_TASK DESCRIPTION:_
Set down the records once more, please, exactly and with the pictures left out.

──────── RECORDS FOR THE EXERCISE ────────

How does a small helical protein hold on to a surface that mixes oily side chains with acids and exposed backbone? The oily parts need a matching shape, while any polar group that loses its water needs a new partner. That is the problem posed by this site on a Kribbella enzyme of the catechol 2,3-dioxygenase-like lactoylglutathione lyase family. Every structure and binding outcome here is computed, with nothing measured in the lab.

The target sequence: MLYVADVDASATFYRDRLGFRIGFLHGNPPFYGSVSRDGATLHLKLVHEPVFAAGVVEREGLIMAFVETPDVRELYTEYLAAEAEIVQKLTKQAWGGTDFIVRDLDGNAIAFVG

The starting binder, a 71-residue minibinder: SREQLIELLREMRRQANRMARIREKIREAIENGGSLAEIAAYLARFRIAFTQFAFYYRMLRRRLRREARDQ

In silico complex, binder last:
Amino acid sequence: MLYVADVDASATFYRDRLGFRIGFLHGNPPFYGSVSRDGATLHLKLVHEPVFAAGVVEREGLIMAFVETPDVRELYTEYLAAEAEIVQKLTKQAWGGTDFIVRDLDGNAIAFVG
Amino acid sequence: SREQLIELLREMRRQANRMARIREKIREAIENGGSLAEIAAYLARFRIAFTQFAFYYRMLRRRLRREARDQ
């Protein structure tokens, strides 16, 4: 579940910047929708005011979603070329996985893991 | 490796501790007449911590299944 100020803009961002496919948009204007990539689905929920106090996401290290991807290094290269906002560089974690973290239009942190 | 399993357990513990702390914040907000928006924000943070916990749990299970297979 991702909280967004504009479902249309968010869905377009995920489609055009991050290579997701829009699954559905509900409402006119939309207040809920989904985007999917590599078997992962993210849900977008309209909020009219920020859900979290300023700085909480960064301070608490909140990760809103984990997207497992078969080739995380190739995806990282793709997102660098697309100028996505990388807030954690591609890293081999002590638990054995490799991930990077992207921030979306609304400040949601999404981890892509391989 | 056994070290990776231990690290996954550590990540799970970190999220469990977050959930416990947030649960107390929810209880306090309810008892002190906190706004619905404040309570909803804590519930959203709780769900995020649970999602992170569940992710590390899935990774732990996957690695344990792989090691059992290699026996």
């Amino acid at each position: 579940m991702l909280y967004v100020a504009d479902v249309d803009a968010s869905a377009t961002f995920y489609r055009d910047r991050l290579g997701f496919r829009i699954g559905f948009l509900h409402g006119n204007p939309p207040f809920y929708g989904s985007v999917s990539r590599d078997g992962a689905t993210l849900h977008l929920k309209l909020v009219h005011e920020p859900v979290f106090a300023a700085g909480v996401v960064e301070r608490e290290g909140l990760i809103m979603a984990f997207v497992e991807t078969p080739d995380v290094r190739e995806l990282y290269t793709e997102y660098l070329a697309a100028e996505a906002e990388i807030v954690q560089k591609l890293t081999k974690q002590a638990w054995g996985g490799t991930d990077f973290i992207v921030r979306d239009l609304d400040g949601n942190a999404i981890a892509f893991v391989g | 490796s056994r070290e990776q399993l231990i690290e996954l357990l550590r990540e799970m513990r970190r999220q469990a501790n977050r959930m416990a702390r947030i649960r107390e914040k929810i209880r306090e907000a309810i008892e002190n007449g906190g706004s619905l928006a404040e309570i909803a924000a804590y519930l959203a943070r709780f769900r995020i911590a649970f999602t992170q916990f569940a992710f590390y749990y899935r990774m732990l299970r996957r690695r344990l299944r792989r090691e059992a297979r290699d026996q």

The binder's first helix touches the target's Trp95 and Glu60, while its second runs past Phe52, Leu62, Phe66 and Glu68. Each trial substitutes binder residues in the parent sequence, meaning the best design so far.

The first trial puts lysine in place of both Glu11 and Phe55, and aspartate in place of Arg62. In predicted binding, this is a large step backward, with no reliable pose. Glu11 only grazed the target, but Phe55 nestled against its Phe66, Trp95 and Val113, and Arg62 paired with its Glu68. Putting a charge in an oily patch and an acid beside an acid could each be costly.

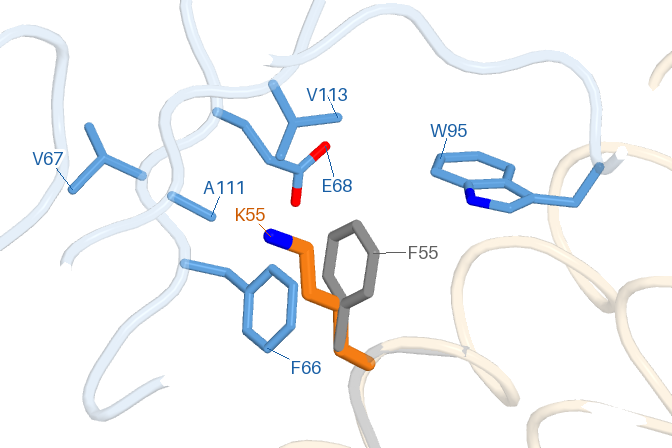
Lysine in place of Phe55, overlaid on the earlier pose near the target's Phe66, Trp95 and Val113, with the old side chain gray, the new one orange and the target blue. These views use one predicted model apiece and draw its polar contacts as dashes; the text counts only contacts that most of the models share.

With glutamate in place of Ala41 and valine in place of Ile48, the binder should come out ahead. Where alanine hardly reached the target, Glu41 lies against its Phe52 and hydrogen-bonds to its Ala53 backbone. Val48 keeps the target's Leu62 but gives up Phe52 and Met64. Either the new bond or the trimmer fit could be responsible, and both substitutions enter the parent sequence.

────────

_PROBLEM SOLUTION:_
How does a small helical protein hold on to a surface that mixes oily side chains with acids and exposed backbone? The oily parts need a matching shape, while any polar group that loses its water needs a new partner. That is the problem posed by this site on a Kribbella enzyme of the catechol 2,3-dioxygenase-like lactoylglutathione lyase family. Every structure and binding outcome here is computed, with nothing measured in the lab.

The target sequence: MLYVADVDASATFYRDRLGFRIGFLHGNPPFYGSVSRDGATLHLKLVHEPVFAAGVVEREGLIMAFVETPDVRELYTEYLAAEAEIVQKLTKQAWGGTDFIVRDLDGNAIAFVG

The starting binder, a 71-residue minibinder: SREQLIELLREMRRQANRMARIREKIREAIENGGSLAEIAAYLARFRIAFTQFAFYYRMLRRRLRREARDQ

In silico complex, binder last:
Amino acid sequence: MLYVADVDASATFYRDRLGFRIGFLHGNPPFYGSVSRDGATLHLKLVHEPVFAAGVVEREGLIMAFVETPDVRELYTEYLAAEAEIVQKLTKQAWGGTDFIVRDLDGNAIAFVG
Amino acid sequence: SREQLIELLREMRRQANRMARIREKIREAIENGGSLAEIAAYLARFRIAFTQFAFYYRMLRRRLRREARDQ
């Protein structure tokens, strides 16, 4: 579940910047929708005011979603070329996985893991 | 490796501790007449911590299944 100020803009961002496919948009204007990539689905929920106090996401290290991807290094290269906002560089974690973290239009942190 | 399993357990513990702390914040907000928006924000943070916990749990299970297979 991702909280967004504009479902249309968010869905377009995920489609055009991050290579997701829009699954559905509900409402006119939309207040809920989904985007999917590599078997992962993210849900977008309209909020009219920020859900979290300023700085909480960064301070608490909140990760809103984990997207497992078969080739995380190739995806990282793709997102660098697309100028996505990388807030954690591609890293081999002590638990054995490799991930990077992207921030979306609304400040949601999404981890892509391989 | 056994070290990776231990690290996954550590990540799970970190999220469990977050959930416990947030649960107390929810209880306090309810008892002190906190706004619905404040309570909803804590519930959203709780769900995020649970999602992170569940992710590390899935990774732990996957690695344990792989090691059992290699026996």
């Amino acid at each position: 579940m991702l909280y967004v100020a504009d479902v249309d803009a968010s869905a377009t961002f995920y489609r055009d910047r991050l290579g997701f496919r829009i699954g559905f948009l509900h409402g006119n204007p939309p207040f809920y929708g989904s985007v999917s990539r590599d078997g992962a689905t993210l849900h977008l929920k309209l909020v009219h005011e920020p859900v979290f106090a300023a700085g909480v996401v960064e301070r608490e290290g909140l990760i809103m979603a984990f997207v497992e991807t078969p080739d995380v290094r190739e995806l990282y290269t793709e997102y660098l070329a697309a100028e996505a906002e990388i807030v954690q560089k591609l890293t081999k974690q002590a638990w054995g996985g490799t991930d990077f973290i992207v921030r979306d239009l609304d400040g949601n942190a999404i981890a892509f893991v391989g | 490796s056994r070290e990776q399993l231990i690290e996954l357990l550590r990540e799970m513990r970190r999220q469990a501790n977050r959930m416990a702390r947030i649960r107390e914040k929810i209880r306090e907000a309810i008892e002190n007449g906190g706004s619905l928006a404040e309570i909803a924000a804590y519930l959203a943070r709780f769900r995020i911590a649970f999602t992170q916990f569940a992710f590390y749990y899935r990774m732990l299970r996957r690695r344990l299944r792989r090691e059992a297979r290699d026996q």

The binder's first helix touches the target's Trp95 and Glu60, while its second runs past Phe52, Leu62, Phe66 and Glu68. Each trial substitutes binder residues in the parent sequence, meaning the best design so far.

The first trial puts lysine in place of both Glu11 and Phe55, and aspartate in place of Arg62. In predicted binding, this is a large step backward, with no reliable pose. Glu11 only grazed the target, but Phe55 nestled against its Phe66, Trp95 and Val113, and Arg62 paired with its Glu68. Putting a charge in an oily patch and an acid beside an acid could each be costly.

Lysine in place of Phe55, overlaid on the earlier pose near the target's Phe66, Trp95 and Val113, with the old side chain gray, the new one orange and the target blue. These views use one predicted model apiece and draw its polar contacts as dashes; the text counts only contacts that most of the models share.

With glutamate in place of Ala41 and valine in place of Ile48, the binder should come out ahead. Where alanine hardly reached the target, Glu41 lies against its Phe52 and hydrogen-bonds to its Ala53 backbone. Val48 keeps the target's Leu62 but gives up Phe52 and Met64. Either the new bond or the trimmer fit could be responsible, and both substitutions enter the parent sequence.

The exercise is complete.